## [Task to carry out]
Exact copies of the lines below, from the one with "7. Would L13A+I68A+K71M" up to and including the one with "F9K beside target Phe29.", are what this calls for; leave out pictures.

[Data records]
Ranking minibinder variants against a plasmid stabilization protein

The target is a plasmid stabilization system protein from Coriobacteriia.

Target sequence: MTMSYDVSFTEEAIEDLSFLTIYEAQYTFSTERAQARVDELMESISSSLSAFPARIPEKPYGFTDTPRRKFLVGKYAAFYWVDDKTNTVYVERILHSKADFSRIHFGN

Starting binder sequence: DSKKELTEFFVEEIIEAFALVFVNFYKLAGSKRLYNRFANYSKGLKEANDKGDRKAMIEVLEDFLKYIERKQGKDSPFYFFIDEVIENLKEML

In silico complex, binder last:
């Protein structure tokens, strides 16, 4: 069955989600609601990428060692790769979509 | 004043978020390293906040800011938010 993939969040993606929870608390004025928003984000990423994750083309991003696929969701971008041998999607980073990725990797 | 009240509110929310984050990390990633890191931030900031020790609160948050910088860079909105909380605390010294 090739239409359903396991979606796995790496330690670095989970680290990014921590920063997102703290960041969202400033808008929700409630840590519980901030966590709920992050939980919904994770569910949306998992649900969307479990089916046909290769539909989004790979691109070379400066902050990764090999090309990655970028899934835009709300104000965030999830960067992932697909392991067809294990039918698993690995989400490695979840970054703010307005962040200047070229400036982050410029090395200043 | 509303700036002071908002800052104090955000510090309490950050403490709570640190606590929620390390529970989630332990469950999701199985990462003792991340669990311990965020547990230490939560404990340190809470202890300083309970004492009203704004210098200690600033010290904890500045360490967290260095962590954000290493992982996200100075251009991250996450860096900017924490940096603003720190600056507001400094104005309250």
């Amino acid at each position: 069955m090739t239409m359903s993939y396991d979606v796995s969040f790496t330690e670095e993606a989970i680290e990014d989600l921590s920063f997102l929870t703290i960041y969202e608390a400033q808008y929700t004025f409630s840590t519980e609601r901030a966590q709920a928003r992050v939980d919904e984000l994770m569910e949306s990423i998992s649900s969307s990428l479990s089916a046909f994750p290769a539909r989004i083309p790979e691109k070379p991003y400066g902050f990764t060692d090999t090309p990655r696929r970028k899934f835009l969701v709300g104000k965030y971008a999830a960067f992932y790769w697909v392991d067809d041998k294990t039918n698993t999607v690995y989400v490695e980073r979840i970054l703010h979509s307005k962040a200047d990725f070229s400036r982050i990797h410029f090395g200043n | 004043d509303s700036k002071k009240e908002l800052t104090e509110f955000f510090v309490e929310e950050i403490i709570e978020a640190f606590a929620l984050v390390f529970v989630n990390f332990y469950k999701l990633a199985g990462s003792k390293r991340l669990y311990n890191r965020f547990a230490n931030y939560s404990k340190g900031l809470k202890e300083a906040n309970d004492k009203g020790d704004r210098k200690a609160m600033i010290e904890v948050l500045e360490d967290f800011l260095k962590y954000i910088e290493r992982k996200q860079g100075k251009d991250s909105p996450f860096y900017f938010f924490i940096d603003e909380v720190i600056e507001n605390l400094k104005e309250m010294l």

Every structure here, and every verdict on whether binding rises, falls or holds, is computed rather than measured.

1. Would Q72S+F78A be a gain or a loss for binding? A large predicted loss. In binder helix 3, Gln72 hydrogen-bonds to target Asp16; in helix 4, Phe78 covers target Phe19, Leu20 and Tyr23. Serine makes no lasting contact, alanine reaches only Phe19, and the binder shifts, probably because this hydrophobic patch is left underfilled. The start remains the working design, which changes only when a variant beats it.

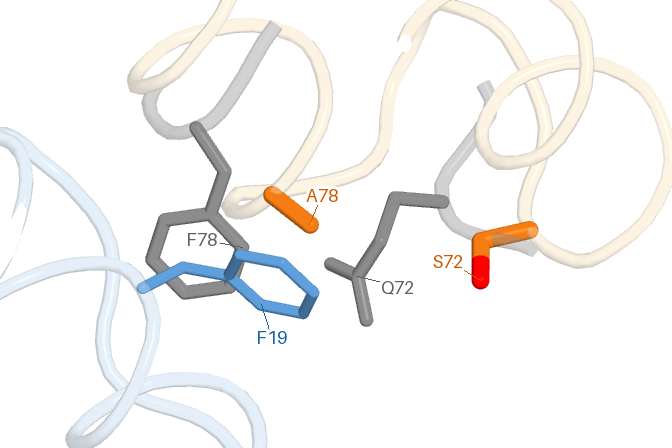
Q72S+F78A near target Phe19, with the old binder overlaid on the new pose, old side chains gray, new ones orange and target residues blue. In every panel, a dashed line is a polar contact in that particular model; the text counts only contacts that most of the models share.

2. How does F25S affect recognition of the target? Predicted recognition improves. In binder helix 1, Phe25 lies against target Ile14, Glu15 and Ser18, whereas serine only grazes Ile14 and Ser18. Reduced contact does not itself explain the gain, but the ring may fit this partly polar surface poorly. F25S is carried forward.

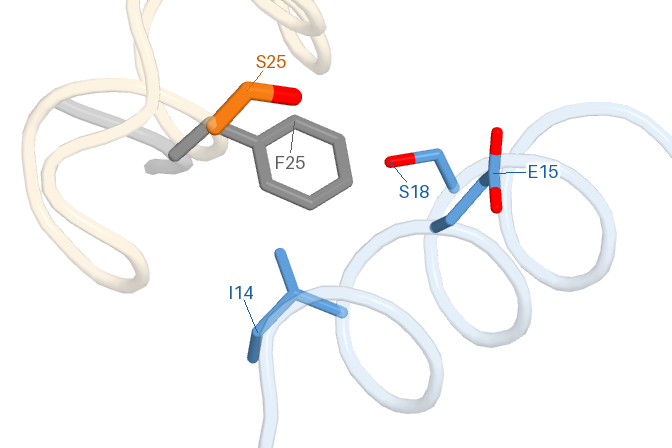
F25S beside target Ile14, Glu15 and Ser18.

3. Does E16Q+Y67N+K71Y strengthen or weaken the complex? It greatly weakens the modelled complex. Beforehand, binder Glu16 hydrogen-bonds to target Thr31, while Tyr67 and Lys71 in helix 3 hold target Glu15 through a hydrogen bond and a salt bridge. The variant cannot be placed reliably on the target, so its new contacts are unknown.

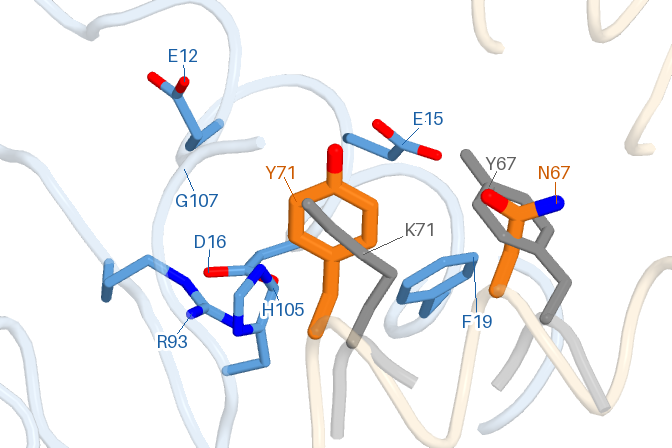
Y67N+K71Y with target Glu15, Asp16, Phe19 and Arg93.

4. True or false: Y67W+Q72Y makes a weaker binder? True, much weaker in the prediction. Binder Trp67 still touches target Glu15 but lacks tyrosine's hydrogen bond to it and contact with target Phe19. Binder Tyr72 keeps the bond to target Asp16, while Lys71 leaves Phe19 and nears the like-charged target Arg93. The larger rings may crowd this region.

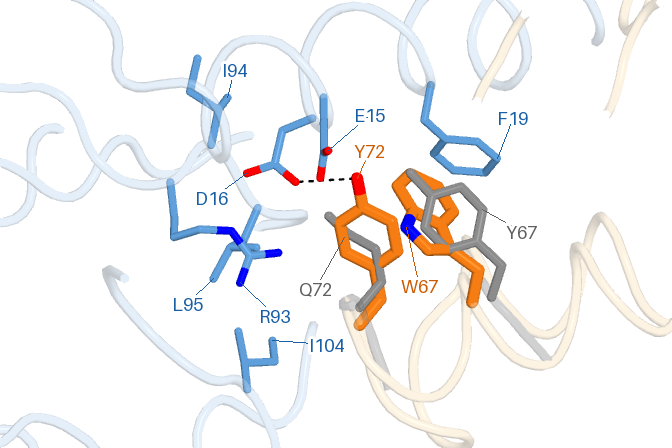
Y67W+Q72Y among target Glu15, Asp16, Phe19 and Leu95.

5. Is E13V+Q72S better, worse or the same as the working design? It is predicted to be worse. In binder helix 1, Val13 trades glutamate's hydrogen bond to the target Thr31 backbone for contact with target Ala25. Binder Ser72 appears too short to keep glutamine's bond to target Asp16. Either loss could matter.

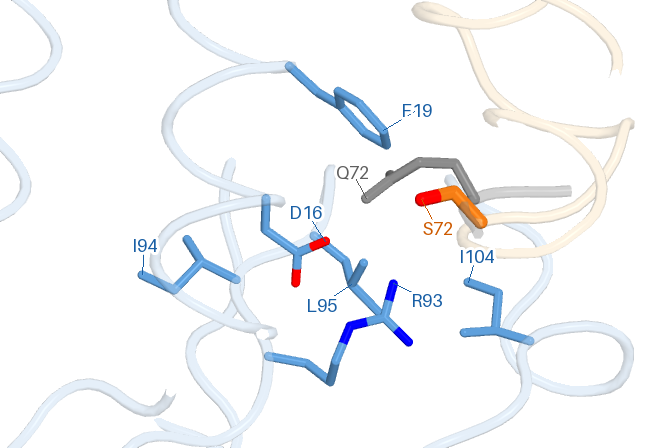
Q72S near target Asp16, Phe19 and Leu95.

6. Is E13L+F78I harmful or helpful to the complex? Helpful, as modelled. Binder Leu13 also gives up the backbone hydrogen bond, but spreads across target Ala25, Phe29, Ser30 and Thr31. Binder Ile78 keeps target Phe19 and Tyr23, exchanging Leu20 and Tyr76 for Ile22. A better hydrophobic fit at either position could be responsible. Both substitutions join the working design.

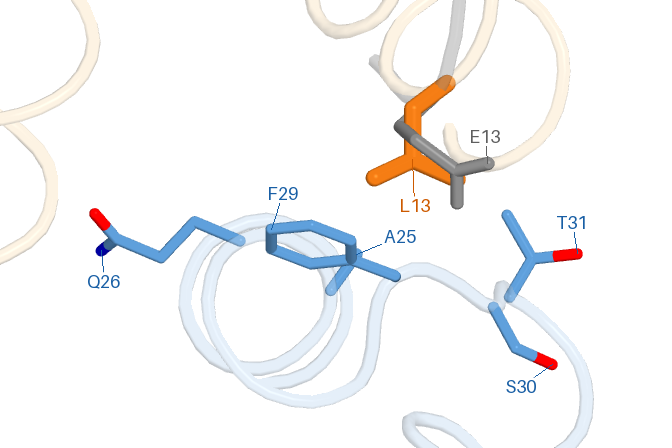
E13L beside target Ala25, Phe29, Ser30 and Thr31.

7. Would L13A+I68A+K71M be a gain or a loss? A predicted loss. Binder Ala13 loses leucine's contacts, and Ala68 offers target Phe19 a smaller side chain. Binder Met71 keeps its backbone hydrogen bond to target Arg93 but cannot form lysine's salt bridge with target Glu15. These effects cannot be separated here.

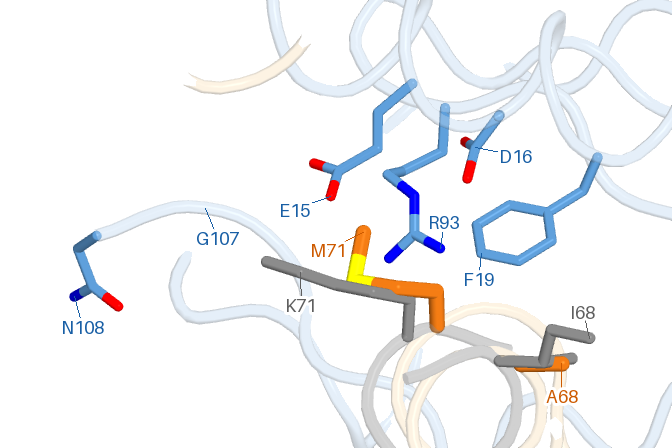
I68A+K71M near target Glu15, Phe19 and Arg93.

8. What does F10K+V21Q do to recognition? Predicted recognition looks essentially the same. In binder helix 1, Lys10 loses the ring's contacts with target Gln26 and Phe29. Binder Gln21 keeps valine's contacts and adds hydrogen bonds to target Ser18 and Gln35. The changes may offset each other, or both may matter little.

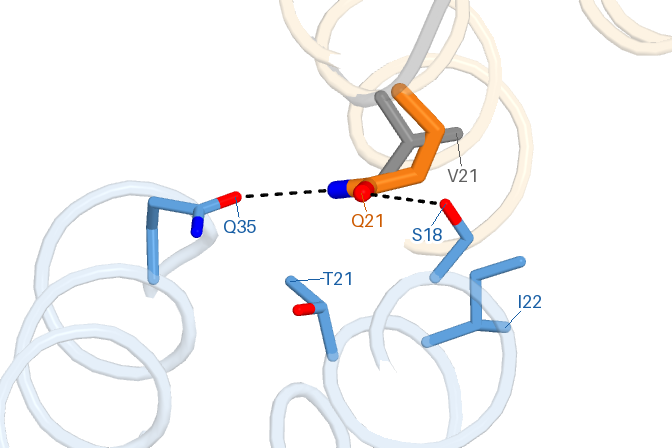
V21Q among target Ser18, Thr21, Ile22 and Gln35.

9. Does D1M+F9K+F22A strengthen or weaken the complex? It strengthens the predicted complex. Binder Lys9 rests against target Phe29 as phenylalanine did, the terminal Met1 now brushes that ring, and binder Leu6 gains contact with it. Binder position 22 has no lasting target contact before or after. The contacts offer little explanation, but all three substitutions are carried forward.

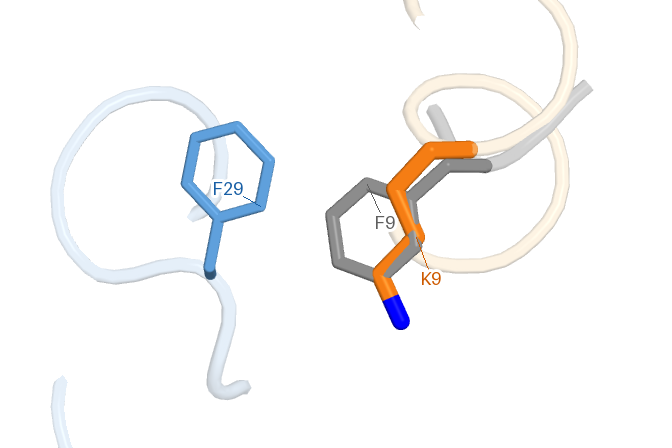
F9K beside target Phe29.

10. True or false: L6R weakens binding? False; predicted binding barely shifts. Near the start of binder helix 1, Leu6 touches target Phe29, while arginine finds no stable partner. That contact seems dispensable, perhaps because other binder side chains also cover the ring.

## [Reply]
7. Would L13A+I68A+K71M be a gain or a loss? A predicted loss. Binder Ala13 loses leucine's contacts, and Ala68 offers target Phe19 a smaller side chain. Binder Met71 keeps its backbone hydrogen bond to target Arg93 but cannot form lysine's salt bridge with target Glu15. These effects cannot be separated here.

I68A+K71M near target Glu15, Phe19 and Arg93.

8. What does F10K+V21Q do to recognition? Predicted recognition looks essentially the same. In binder helix 1, Lys10 loses the ring's contacts with target Gln26 and Phe29. Binder Gln21 keeps valine's contacts and adds hydrogen bonds to target Ser18 and Gln35. The changes may offset each other, or both may matter little.

V21Q among target Ser18, Thr21, Ile22 and Gln35.

9. Does D1M+F9K+F22A strengthen or weaken the complex? It strengthens the predicted complex. Binder Lys9 rests against target Phe29 as phenylalanine did, the terminal Met1 now brushes that ring, and binder Leu6 gains contact with it. Binder position 22 has no lasting target contact before or after. The contacts offer little explanation, but all three substitutions are carried forward.

F9K beside target Phe29.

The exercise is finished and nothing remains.